→ **Instructions to follow**:
What is needed is each line of the data below that holds the string "orange".
• • • • • • •
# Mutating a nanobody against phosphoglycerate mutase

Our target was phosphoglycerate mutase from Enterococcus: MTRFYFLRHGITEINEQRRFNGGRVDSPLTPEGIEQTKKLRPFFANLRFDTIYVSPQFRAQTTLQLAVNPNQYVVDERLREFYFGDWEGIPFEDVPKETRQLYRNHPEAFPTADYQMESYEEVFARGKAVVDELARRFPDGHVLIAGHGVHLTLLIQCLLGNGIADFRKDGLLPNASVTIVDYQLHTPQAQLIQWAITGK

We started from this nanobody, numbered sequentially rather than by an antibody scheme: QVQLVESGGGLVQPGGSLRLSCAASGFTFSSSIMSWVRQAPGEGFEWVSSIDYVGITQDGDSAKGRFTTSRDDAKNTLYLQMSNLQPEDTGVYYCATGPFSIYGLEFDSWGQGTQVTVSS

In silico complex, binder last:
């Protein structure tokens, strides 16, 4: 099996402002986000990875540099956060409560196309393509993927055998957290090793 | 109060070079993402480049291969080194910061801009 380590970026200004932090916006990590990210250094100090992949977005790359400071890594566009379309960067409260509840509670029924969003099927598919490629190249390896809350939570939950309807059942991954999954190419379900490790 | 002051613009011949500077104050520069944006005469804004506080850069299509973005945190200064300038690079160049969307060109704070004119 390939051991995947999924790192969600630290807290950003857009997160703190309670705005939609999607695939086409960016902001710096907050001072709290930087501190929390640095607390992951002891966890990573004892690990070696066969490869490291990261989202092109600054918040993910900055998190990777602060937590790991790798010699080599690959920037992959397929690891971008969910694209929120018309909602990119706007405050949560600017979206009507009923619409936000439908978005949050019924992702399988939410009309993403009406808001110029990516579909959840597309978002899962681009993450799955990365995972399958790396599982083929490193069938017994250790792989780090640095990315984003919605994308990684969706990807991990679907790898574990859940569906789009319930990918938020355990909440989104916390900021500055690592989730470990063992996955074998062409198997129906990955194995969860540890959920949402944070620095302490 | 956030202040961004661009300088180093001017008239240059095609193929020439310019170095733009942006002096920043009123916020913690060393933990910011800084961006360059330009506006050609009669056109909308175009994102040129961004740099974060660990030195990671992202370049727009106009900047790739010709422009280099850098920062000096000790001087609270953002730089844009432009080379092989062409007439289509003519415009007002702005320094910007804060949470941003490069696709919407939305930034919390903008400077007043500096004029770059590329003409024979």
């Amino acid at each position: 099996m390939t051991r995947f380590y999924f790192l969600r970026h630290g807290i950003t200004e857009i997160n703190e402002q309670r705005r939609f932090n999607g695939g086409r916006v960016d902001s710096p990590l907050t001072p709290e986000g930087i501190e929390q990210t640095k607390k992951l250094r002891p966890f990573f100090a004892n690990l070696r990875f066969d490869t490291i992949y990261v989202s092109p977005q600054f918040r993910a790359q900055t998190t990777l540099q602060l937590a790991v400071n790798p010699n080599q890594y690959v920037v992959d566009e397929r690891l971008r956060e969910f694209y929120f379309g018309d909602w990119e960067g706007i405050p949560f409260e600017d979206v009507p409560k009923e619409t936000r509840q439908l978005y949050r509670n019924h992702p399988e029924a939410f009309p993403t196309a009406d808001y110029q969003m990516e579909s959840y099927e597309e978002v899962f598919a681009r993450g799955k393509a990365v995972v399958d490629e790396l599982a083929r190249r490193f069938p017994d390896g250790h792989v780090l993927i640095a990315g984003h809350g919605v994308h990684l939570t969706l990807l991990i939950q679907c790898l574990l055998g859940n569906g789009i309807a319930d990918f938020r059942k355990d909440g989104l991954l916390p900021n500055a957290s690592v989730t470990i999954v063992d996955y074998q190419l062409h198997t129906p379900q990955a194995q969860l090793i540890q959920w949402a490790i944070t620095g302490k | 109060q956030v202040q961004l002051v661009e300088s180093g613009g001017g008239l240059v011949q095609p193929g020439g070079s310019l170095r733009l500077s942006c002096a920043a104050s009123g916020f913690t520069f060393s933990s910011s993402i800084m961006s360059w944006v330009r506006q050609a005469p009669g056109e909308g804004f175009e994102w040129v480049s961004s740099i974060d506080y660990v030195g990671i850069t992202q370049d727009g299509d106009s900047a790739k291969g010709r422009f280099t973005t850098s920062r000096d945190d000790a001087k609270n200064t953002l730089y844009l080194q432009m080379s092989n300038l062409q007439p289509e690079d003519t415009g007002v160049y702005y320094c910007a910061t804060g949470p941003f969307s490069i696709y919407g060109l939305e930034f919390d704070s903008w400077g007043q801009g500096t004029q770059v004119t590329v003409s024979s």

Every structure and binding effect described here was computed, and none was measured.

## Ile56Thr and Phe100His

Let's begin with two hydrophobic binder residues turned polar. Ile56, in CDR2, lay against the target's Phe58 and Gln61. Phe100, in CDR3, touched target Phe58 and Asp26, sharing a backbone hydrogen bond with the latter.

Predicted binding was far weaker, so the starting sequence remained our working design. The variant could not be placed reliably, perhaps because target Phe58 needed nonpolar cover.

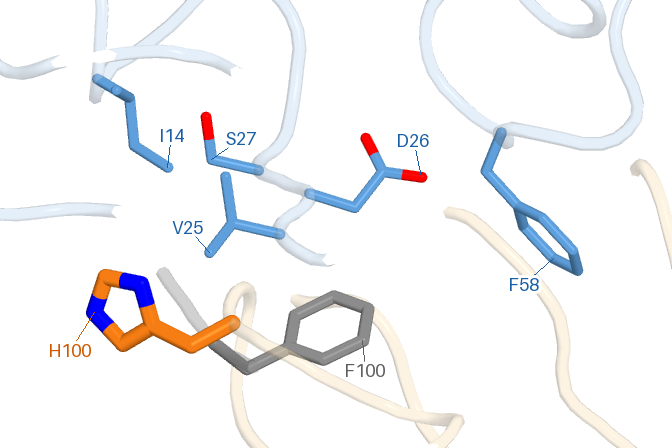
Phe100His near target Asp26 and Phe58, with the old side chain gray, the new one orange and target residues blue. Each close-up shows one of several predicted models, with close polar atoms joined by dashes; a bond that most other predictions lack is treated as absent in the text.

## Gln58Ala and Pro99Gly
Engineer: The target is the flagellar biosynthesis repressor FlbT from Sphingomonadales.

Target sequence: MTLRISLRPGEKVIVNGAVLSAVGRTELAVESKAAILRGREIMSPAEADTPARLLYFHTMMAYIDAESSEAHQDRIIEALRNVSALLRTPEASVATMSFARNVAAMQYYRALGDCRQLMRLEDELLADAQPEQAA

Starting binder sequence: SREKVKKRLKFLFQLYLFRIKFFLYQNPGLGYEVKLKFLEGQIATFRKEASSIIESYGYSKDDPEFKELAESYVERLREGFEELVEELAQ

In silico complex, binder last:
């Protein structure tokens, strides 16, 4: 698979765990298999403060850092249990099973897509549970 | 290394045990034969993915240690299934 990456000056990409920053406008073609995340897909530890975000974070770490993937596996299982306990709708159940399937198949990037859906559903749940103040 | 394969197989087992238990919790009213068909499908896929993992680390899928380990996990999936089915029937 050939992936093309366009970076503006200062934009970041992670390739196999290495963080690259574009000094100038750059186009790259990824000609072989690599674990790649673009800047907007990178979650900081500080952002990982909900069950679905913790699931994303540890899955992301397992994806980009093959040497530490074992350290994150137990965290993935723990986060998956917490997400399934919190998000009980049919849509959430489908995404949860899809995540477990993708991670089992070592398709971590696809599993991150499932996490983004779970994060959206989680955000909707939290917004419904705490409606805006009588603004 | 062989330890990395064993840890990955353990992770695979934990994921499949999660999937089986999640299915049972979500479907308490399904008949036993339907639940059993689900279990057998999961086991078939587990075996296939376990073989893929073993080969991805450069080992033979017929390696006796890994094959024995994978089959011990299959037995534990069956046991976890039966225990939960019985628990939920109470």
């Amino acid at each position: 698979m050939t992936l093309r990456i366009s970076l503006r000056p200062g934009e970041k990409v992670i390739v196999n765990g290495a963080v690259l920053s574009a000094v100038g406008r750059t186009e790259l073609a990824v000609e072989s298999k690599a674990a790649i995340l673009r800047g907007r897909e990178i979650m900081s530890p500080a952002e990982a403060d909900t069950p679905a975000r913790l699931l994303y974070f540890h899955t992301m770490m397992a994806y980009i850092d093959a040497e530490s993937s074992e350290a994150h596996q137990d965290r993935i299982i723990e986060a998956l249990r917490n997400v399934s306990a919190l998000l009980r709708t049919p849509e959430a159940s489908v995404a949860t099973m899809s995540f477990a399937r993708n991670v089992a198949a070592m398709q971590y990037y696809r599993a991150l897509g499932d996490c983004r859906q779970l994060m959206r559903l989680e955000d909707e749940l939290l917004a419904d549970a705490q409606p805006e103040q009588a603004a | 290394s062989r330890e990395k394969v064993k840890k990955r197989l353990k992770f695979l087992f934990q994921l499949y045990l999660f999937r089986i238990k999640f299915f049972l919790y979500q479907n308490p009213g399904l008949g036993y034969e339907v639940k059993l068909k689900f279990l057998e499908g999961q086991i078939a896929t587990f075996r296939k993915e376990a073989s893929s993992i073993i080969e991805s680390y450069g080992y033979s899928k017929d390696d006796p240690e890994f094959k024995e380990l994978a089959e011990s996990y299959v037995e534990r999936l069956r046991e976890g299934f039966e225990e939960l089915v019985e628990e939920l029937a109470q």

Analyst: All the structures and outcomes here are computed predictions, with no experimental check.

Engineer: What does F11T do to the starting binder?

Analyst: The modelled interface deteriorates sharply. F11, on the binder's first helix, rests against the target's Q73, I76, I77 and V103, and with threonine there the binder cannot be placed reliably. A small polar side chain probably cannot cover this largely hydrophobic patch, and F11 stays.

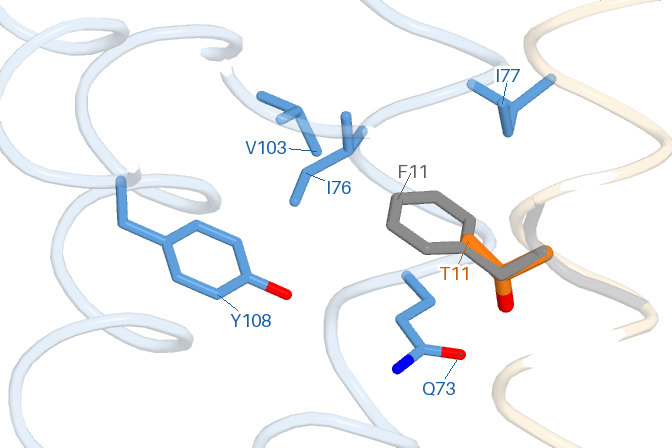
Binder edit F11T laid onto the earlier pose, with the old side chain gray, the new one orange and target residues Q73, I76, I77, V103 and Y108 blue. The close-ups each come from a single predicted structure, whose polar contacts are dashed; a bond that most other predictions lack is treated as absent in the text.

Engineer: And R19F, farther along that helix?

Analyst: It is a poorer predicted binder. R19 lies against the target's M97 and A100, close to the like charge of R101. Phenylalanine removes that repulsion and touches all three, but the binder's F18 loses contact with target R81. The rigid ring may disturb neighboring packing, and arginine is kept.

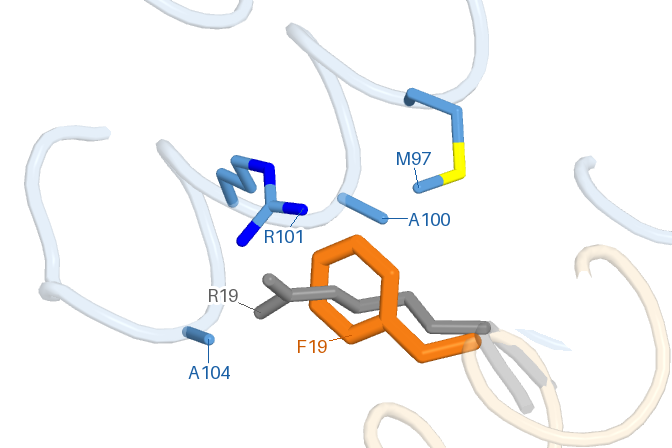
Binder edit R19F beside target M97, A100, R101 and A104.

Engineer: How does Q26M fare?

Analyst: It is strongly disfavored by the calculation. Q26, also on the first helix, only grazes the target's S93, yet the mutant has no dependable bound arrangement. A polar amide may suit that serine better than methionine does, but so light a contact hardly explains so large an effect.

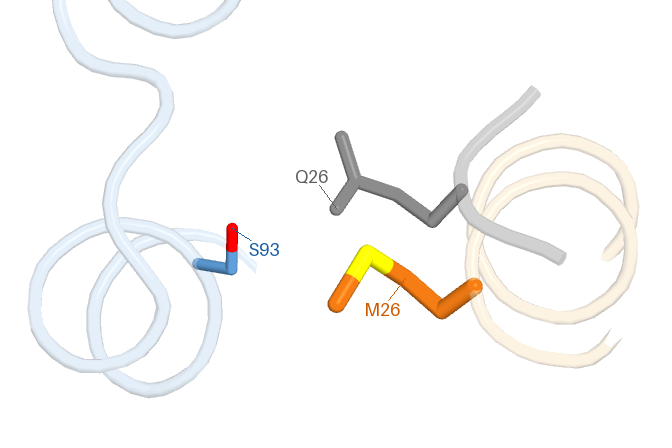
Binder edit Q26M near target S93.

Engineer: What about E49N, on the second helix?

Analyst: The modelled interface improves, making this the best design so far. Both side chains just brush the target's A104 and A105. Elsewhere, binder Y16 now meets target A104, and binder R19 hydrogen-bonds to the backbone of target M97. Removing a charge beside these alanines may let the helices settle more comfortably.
• • • • • • •
→ **Answer to this problem**:
Phe100His near target Asp26 and Phe58, with the old side chain gray, the new one orange and target residues blue. Each close-up shows one of several predicted models, with close polar atoms joined by dashes; a bond that most other predictions lack is treated as absent in the text.
Binder edit F11T laid onto the earlier pose, with the old side chain gray, the new one orange and target residues Q73, I76, I77, V103 and Y108 blue. The close-ups each come from a single predicted structure, whose polar contacts are dashed; a bond that most other predictions lack is treated as absent in the text.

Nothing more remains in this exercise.